Thanks to the cameras, it is much easier to understand if a player is offside and to make all the subsequent evaluations (interference in the game, possible touches by the defender, etc.). The only point of controversy is the difficulty in identifying the moment in which the player passes the ball or the moment in which the position must be evaluated. However, to help, FIFA has tested and approved the latest novelty, the semi-automated offside.
It is a system of 10 or 12 video cameras installed in stadiums and connected to a series of sensors that can pinpoint the exact location of each player on the field 50 times per second.
The software will then process this data, including the “kick point,” or the precise moment of the pass, and present it to one of the referees at the VAR, whose specific task is to deal with offside. Offside is called “semi-automated” because it is still up to a referee on the field to tell his colleague on the field what the result of the check was.

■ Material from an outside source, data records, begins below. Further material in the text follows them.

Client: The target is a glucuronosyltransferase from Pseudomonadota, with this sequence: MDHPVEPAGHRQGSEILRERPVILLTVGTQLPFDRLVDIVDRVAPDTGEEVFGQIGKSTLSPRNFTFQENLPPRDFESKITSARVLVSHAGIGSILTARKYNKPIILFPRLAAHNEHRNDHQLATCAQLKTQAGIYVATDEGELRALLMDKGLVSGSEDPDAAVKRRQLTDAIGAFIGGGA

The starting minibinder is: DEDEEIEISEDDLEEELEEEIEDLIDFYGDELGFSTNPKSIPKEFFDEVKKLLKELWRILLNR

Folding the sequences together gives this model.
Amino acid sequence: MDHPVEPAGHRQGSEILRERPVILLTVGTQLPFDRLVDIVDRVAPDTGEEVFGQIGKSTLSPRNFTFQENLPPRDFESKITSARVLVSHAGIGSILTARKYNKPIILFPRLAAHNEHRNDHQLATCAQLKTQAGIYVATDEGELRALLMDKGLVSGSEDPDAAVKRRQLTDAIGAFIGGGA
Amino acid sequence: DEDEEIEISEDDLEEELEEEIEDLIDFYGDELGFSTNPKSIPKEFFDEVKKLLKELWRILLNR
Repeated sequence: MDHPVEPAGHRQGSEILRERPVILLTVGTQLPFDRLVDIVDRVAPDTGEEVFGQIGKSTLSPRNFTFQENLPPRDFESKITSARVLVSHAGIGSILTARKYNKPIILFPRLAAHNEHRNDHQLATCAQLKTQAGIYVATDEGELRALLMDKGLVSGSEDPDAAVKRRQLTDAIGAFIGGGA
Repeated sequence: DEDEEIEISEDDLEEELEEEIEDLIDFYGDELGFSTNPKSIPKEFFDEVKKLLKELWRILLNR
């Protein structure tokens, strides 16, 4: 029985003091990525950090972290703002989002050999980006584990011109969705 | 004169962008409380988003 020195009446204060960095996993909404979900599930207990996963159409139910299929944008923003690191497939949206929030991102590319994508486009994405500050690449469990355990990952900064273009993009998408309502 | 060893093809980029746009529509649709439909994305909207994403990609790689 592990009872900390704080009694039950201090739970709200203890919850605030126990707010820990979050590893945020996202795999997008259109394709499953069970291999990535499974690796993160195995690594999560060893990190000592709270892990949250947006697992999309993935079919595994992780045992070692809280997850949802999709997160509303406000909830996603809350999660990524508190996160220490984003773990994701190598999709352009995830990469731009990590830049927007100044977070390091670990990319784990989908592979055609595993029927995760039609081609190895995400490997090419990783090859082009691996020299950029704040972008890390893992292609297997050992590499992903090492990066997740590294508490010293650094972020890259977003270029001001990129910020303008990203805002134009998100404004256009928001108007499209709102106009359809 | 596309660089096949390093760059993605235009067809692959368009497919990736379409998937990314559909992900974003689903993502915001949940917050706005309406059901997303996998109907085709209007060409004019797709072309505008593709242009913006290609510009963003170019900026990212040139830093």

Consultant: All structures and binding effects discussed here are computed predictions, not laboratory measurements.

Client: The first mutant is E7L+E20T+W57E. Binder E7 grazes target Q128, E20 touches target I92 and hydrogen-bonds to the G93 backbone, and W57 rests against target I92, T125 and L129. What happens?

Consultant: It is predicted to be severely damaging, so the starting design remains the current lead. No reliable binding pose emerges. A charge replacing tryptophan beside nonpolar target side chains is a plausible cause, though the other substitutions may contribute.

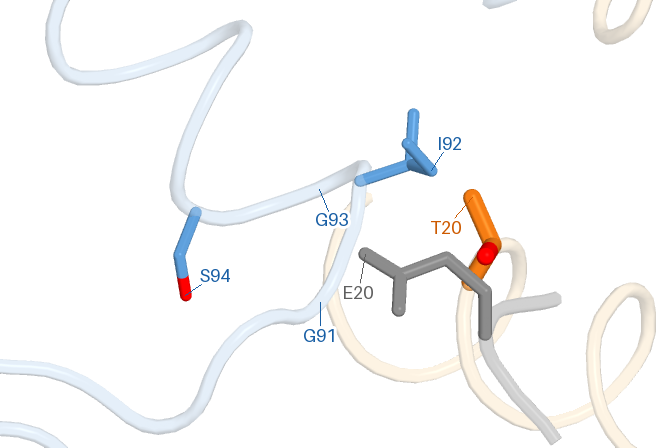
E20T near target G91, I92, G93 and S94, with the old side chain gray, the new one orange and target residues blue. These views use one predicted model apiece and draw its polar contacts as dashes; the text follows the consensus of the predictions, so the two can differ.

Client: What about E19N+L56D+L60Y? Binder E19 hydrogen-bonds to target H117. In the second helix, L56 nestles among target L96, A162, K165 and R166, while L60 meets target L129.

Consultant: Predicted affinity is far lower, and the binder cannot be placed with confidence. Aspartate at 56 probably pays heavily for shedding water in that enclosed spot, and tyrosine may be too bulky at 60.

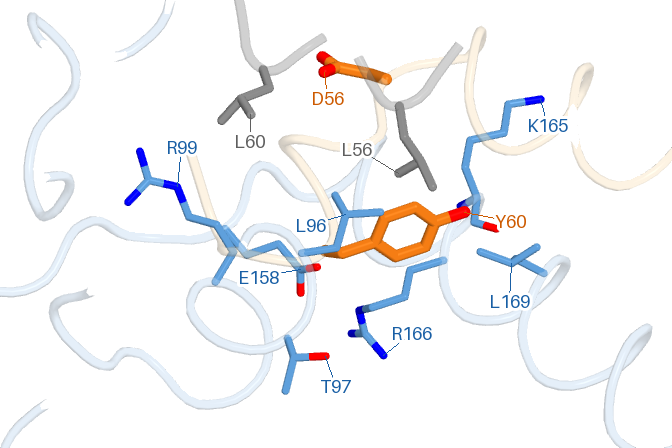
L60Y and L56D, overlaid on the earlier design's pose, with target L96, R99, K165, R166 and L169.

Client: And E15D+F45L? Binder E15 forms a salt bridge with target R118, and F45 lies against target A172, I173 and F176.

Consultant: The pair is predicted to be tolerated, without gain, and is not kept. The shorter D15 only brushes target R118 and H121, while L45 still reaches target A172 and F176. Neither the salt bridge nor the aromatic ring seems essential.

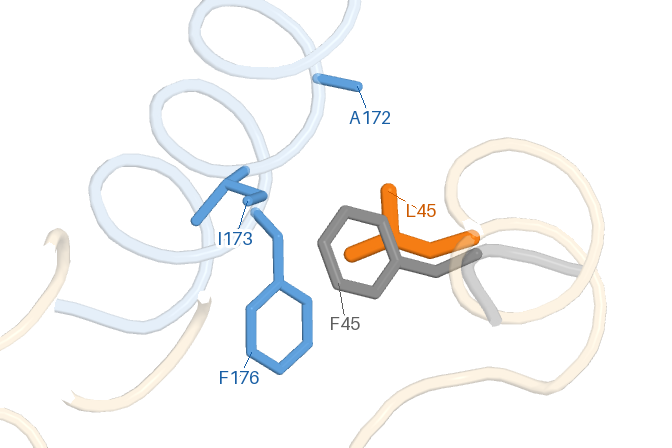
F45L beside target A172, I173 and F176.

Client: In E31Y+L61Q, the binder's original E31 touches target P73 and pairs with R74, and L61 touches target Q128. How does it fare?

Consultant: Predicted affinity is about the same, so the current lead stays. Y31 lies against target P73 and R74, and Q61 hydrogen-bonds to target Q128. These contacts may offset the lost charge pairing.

A crucial point for the International Federation’s referee manager, Pierluigi Collina, who does not want to hear about offside… robots.
The crux of the issue is decision-making speed, which is one of the VAR’s weak points. In fact, it’s not unusual for seconds or even minutes to go by while the images are looked at and the exact moment the ball is hit is figured out. This has led to a big drop in the average effective playing time.
With the new system, on the other hand, compared to the waiting minutes to annul Benzema’s goal in the final in Paris, it will take very little time to establish whether a player is offside or not, limiting longer analyses only to complicated situations, in which they will evaluate other situations in the field. Nevertheless, to whistle a “simple” offside without doubts, it could take a maximum of twenty seconds.
Like all the innovations proposed by the IFAB, the board that deals with changes and innovations to the rules of football, the semi-automated offside has been tested in various competitions. At the beginning, the tests were in the youth leagues, but the last ones, also very satisfactory, took place during the Club World Cup.
FIFA’s president, Gianni Infantino, said that insiders liked the change a lot and that the technology was the same as that used for Goal Line Technology, which has also changed the way people bet on football. This makes it likely that fans will accept the software’s decision even if it is only semi-automated.
The introduction was held in Qatar, and the situation was the inverse of that of VAR, which was first used in some championships before being swept away by France. In any case, some tournaments have already explained that they are very interested in using the innovative tool.
The most important championship on the list is certainly the Premier League, which will have to wait until the 2023–24 season to change its rules.